[YOUR OBJECTIVE] Wherever a line in the data holds the word "engagement", pull that line out.

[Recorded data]

....

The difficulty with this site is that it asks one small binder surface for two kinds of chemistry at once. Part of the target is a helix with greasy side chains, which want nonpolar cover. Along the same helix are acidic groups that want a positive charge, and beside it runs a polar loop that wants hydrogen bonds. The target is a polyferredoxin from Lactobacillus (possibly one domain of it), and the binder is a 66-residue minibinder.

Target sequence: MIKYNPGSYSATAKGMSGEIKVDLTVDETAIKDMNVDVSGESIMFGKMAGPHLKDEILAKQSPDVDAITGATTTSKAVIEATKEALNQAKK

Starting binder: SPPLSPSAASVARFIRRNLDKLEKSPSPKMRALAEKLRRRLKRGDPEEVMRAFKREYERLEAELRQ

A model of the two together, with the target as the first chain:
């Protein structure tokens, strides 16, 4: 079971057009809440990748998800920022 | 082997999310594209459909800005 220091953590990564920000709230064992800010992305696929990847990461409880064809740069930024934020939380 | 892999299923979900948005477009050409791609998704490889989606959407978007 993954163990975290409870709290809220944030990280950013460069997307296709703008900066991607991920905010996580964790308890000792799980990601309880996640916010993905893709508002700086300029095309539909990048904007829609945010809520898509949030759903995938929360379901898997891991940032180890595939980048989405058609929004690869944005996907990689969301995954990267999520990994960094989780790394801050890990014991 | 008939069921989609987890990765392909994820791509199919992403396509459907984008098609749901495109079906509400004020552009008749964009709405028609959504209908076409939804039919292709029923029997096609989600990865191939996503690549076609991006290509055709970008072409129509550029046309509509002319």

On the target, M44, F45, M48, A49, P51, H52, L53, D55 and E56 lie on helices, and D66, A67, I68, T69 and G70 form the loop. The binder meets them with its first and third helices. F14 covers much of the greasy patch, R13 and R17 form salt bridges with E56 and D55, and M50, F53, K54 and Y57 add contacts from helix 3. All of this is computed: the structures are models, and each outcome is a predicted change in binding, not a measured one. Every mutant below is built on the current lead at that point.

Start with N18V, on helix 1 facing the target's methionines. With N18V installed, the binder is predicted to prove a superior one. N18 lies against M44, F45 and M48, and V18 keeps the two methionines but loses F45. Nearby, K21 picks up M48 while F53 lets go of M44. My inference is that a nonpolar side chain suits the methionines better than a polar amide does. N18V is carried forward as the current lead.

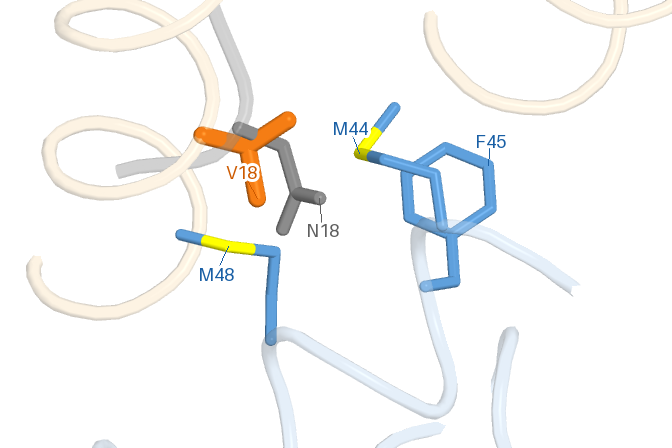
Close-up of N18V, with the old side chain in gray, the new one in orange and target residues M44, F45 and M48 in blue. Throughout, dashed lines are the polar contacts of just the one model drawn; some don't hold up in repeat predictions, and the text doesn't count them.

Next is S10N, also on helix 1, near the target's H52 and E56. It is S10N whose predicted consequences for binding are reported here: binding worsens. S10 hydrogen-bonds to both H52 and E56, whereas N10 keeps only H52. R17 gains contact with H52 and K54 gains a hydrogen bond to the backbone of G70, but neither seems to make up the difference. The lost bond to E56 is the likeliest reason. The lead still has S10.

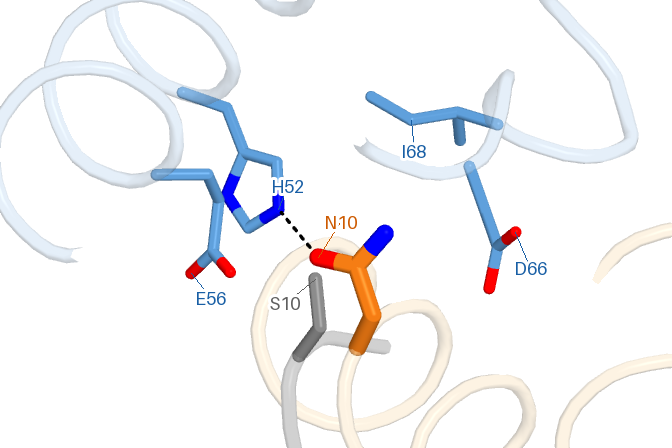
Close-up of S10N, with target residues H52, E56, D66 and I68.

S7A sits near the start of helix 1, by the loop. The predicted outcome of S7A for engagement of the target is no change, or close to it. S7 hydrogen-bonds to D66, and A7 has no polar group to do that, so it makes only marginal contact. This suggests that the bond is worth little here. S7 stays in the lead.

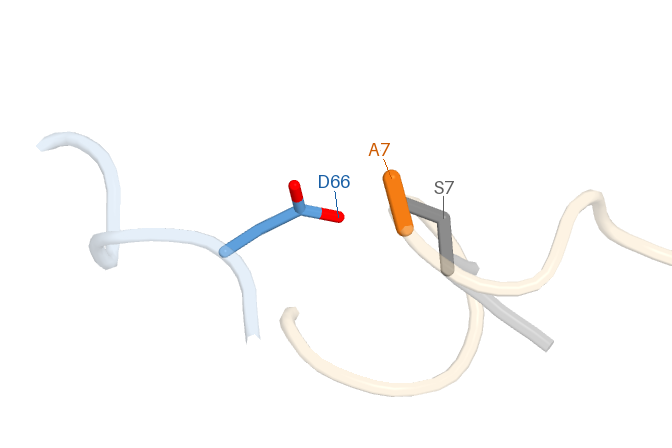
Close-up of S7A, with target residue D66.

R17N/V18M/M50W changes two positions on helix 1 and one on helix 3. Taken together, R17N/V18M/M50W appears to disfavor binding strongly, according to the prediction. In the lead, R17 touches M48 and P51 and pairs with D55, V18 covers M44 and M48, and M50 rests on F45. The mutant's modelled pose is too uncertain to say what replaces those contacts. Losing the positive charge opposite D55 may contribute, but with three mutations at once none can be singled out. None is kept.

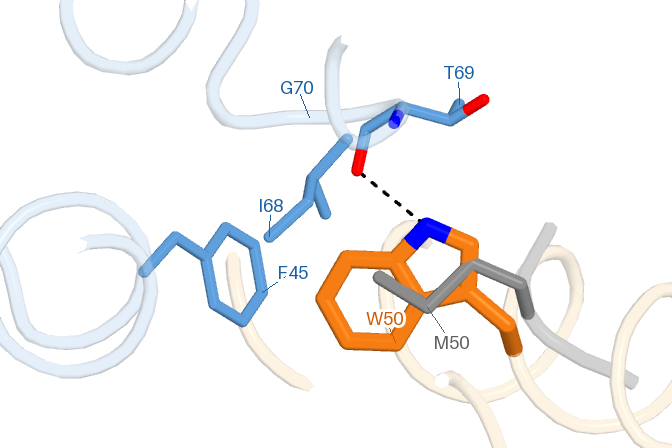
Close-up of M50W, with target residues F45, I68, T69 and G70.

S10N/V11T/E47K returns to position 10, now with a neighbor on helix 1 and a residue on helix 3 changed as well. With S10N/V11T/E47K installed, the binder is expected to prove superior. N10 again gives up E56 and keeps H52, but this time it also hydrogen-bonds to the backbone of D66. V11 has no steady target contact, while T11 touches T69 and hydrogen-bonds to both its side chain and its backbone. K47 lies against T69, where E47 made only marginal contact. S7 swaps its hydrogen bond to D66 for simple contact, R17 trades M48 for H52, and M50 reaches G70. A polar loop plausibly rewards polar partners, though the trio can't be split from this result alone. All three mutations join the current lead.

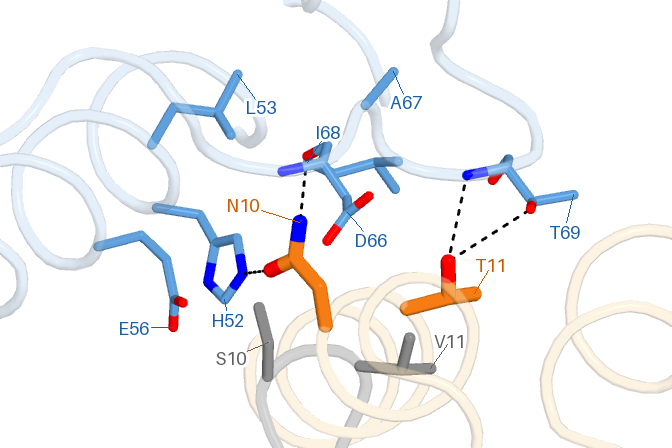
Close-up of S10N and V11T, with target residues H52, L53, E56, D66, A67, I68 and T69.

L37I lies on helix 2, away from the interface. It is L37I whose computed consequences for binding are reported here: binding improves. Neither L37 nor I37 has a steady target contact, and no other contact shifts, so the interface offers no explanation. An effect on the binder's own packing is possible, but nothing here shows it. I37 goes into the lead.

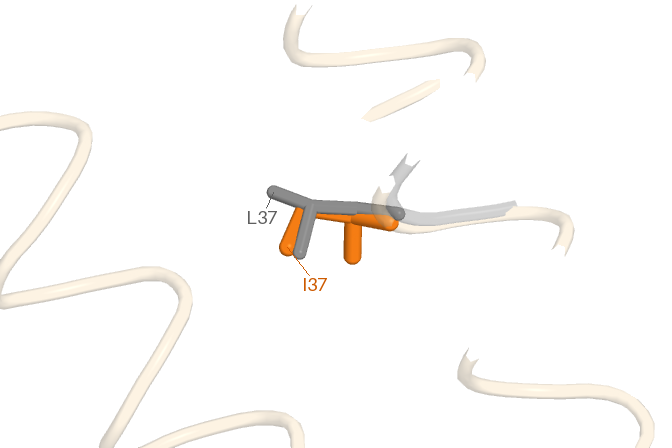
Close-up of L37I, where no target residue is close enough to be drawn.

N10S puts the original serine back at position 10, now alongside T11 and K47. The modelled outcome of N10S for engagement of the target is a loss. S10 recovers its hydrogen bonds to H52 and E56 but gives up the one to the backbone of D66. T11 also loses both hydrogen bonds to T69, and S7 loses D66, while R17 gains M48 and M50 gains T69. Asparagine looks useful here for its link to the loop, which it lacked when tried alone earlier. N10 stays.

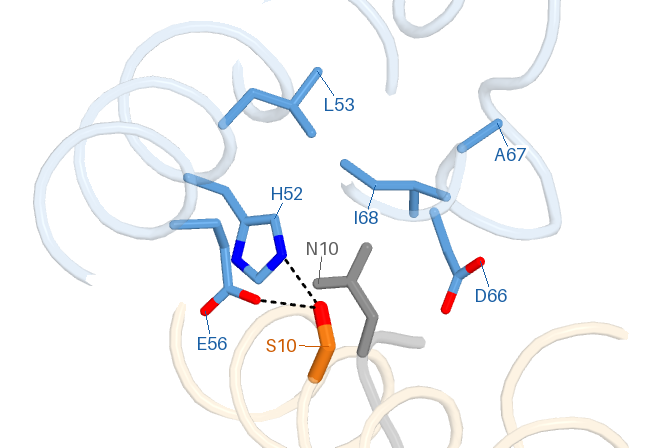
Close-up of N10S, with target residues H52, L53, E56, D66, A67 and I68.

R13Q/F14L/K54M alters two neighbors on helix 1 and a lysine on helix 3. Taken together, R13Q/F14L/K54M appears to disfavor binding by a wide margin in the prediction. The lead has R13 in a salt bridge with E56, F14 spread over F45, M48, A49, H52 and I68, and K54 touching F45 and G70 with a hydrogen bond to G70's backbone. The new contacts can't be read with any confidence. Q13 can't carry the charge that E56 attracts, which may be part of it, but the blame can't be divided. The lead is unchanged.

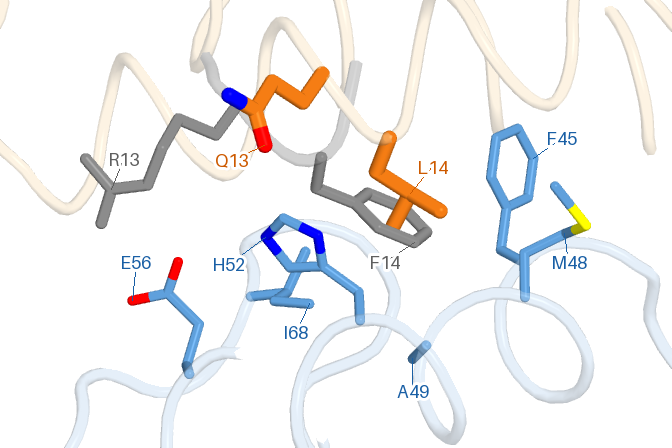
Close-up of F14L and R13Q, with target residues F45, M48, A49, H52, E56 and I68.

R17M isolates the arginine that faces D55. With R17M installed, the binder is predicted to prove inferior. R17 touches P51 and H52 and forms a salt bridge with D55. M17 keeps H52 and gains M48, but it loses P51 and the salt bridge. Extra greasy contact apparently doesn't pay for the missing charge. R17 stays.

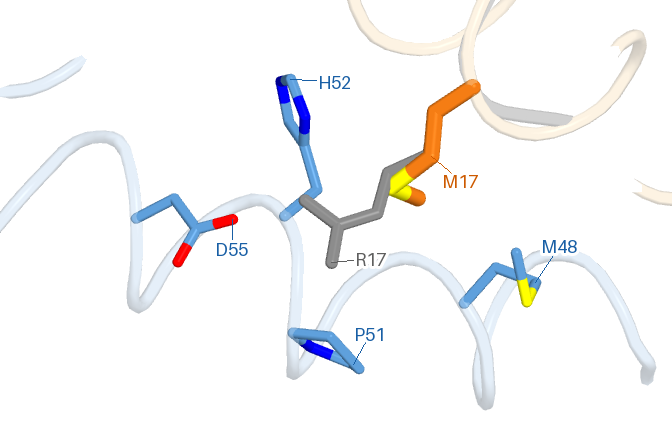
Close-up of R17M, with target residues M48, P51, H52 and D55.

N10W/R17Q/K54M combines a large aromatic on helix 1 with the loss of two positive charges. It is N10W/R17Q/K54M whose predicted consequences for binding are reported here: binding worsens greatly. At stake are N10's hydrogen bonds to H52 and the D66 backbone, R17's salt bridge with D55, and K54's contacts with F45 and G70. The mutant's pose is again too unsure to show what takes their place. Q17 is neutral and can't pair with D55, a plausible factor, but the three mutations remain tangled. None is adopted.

....

[YOUR RESPONSE]
S7A sits near the start of helix 1, by the loop. The predicted outcome of S7A for engagement of the target is no change, or close to it. S7 hydrogen-bonds to D66, and A7 has no polar group to do that, so it makes only marginal contact. This suggests that the bond is worth little here. S7 stays in the lead.
N10S puts the original serine back at position 10, now alongside T11 and K47. The modelled outcome of N10S for engagement of the target is a loss. S10 recovers its hydrogen bonds to H52 and E56 but gives up the one to the backbone of D66. T11 also loses both hydrogen bonds to T69, and S7 loses D66, while R17 gains M48 and M50 gains T69. Asparagine looks useful here for its link to the loop, which it lacked when tried alone earlier. N10 stays.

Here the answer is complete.